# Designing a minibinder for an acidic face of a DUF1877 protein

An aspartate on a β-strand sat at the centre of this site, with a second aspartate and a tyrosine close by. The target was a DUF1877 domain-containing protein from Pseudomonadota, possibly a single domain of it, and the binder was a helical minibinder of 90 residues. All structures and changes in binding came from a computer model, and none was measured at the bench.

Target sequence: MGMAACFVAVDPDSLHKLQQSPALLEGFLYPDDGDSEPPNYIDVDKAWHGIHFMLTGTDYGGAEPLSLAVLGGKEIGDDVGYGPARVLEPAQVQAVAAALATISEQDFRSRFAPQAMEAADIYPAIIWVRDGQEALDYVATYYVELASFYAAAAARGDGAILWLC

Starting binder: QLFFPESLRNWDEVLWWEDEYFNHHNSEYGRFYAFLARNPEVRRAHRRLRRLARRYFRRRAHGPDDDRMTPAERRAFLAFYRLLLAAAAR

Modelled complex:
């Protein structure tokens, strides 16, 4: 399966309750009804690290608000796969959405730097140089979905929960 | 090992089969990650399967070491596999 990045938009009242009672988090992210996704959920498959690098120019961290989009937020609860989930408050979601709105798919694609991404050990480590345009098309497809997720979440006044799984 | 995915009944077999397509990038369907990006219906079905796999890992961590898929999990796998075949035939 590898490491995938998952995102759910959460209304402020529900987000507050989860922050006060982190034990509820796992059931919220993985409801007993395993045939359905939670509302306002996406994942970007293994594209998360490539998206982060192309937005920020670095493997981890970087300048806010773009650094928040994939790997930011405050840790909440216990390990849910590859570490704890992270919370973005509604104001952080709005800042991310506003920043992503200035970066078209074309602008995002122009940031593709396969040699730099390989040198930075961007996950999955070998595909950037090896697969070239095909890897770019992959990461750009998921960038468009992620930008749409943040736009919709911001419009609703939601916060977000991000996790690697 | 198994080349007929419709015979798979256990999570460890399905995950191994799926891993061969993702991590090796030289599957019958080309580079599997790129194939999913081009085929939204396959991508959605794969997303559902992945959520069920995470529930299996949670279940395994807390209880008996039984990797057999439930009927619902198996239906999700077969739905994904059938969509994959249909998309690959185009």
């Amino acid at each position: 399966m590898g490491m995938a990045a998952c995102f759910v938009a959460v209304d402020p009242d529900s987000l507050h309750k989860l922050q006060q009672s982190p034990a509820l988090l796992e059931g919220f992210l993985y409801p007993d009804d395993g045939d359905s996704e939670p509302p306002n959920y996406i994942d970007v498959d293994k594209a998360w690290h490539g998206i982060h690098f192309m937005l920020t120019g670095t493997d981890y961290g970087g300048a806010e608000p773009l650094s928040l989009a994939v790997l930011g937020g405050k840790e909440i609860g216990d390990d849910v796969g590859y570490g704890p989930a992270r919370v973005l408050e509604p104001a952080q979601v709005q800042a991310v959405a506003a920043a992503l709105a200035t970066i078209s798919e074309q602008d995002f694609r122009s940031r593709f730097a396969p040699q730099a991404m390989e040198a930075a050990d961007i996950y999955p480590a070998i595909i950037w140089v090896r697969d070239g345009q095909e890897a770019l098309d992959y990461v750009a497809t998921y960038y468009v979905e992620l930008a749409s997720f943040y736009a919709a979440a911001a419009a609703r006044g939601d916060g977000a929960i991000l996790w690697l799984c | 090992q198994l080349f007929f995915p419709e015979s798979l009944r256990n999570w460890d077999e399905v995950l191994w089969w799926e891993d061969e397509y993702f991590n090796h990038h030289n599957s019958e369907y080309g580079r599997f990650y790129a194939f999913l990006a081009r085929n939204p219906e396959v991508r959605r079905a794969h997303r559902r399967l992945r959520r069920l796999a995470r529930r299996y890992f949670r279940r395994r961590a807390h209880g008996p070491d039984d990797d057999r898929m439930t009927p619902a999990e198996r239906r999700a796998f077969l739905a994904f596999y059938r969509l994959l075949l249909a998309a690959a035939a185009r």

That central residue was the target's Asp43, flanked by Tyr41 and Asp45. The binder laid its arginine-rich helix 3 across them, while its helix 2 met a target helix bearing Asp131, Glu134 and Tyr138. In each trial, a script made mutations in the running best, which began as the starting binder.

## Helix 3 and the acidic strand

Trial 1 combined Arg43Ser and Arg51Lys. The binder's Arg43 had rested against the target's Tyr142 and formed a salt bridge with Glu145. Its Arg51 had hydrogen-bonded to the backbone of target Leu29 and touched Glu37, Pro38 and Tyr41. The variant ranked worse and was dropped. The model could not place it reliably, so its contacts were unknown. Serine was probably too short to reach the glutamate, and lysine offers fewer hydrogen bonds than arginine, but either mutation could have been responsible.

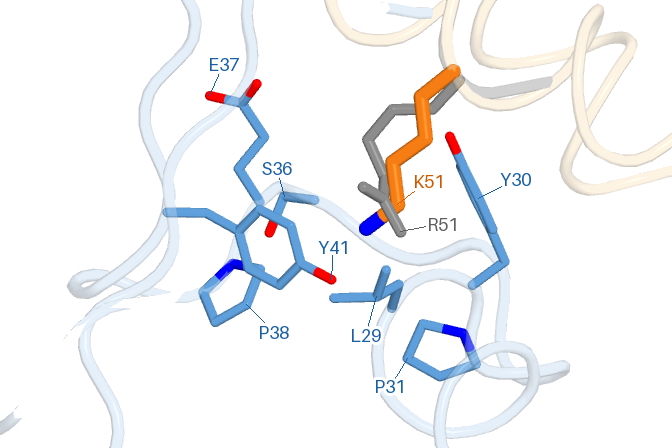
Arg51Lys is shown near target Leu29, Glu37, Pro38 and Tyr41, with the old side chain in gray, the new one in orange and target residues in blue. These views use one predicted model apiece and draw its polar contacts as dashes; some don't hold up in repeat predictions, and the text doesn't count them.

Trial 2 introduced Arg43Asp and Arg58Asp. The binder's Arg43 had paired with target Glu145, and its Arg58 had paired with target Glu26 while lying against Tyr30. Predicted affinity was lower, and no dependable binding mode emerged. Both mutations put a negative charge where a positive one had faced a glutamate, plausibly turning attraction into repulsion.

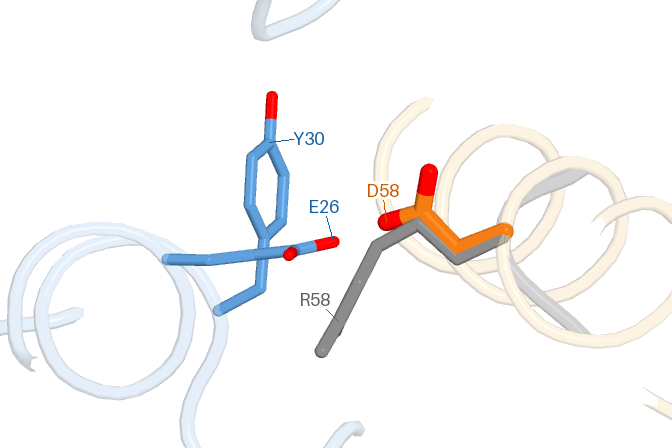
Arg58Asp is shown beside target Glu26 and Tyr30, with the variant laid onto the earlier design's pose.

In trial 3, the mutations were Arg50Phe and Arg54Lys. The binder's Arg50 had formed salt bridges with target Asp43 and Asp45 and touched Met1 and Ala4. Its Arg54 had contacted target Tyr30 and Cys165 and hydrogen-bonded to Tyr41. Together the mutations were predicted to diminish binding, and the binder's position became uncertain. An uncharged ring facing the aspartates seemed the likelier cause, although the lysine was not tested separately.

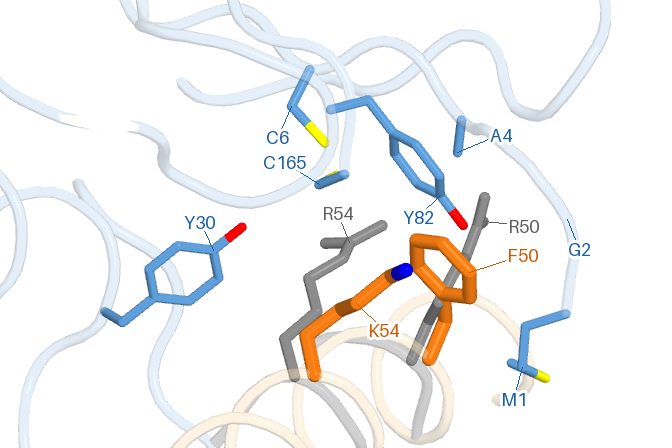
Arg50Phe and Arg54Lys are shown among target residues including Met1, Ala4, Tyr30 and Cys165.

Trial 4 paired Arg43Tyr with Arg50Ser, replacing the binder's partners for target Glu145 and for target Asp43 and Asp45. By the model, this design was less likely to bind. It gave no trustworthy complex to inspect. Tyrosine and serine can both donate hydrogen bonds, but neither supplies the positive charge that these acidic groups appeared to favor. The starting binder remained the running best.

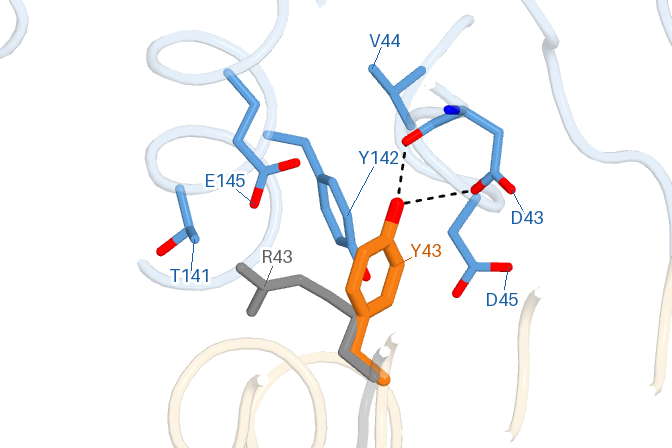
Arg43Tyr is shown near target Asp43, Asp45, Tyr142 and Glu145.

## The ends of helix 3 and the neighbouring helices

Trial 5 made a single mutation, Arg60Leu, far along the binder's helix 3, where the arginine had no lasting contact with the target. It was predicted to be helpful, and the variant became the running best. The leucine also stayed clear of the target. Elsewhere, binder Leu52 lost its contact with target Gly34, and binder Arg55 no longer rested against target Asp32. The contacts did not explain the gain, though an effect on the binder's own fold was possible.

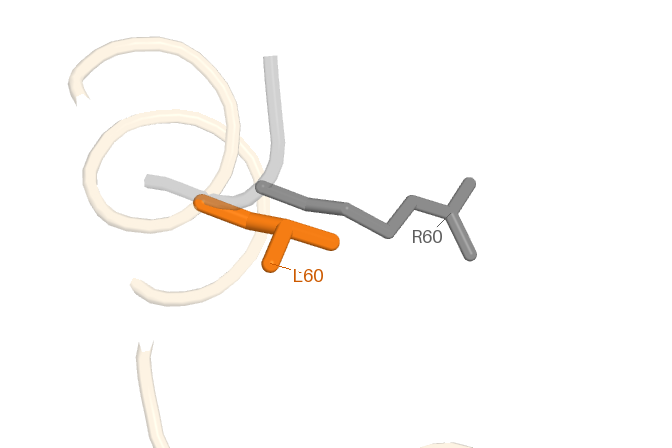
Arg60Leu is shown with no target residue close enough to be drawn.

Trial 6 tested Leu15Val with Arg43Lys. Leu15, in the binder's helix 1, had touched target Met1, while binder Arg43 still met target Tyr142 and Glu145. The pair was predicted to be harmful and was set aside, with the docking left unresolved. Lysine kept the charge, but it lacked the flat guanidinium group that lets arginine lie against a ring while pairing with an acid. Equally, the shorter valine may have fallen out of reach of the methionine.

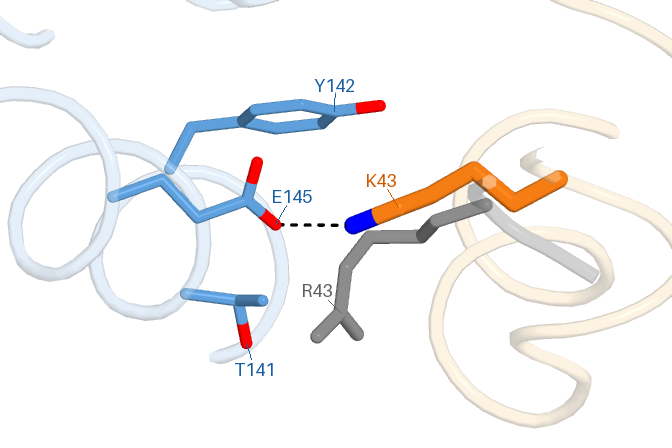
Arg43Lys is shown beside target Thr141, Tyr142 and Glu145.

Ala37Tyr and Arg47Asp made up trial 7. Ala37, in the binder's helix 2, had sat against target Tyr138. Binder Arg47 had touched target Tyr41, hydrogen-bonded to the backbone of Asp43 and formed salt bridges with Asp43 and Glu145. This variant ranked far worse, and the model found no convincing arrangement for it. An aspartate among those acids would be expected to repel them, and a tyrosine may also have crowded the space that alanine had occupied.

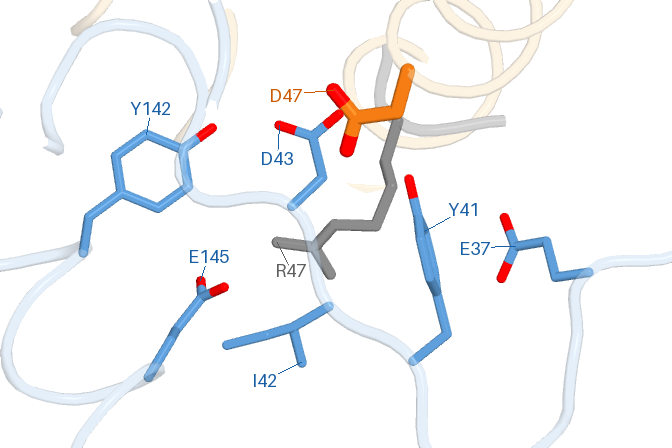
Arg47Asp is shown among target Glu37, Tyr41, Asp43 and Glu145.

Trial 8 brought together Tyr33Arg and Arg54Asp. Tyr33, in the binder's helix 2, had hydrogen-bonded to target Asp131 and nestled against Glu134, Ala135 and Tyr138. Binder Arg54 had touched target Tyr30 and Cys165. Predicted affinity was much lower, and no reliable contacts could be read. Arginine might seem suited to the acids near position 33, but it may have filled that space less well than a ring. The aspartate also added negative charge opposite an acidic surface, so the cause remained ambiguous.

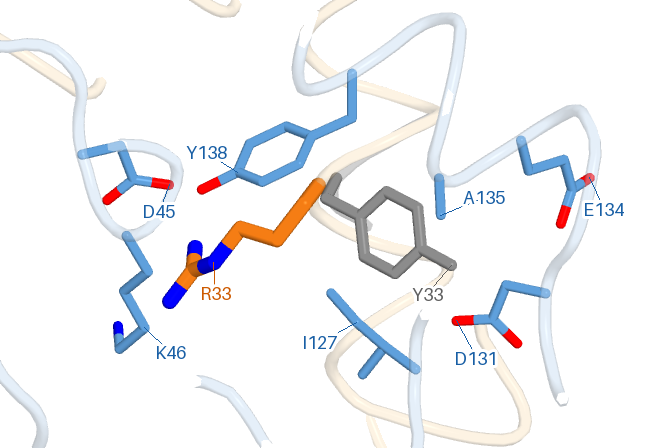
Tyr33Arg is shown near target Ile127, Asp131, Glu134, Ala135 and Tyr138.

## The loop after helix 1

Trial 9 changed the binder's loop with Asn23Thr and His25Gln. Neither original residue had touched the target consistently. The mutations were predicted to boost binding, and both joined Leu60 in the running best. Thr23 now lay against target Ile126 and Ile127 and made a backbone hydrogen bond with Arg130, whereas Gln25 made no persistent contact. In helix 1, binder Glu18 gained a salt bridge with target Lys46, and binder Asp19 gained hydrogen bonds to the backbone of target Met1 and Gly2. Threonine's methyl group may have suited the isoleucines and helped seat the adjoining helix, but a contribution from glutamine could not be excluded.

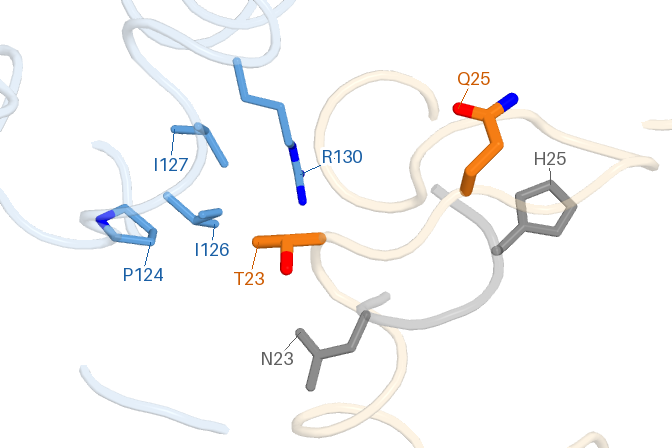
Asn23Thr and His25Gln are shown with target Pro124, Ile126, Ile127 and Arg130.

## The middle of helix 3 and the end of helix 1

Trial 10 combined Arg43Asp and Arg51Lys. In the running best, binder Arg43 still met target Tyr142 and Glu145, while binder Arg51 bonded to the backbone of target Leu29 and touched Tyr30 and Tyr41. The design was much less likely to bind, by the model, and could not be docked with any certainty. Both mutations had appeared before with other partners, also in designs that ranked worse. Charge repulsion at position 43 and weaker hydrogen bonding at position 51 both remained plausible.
● ● ● ●
ASSIGNMENT | Copy each line of the material where "rested" is found.

RESPONSE TO THE EXERCISE |
Trial 1 combined Arg43Ser and Arg51Lys. The binder's Arg43 had rested against the target's Tyr142 and formed a salt bridge with Glu145. Its Arg51 had hydrogen-bonded to the backbone of target Leu29 and touched Glu37, Pro38 and Tyr41. The variant ranked worse and was dropped. The model could not place it reliably, so its contacts were unknown. Serine was probably too short to reach the glutamate, and lysine offers fewer hydrogen bonds than arginine, but either mutation could have been responsible.
Trial 5 made a single mutation, Arg60Leu, far along the binder's helix 3, where the arginine had no lasting contact with the target. It was predicted to be helpful, and the variant became the running best. The leucine also stayed clear of the target. Elsewhere, binder Leu52 lost its contact with target Gly34, and binder Arg55 no longer rested against target Asp32. The contacts did not explain the gain, though an effect on the binder's own fold was possible.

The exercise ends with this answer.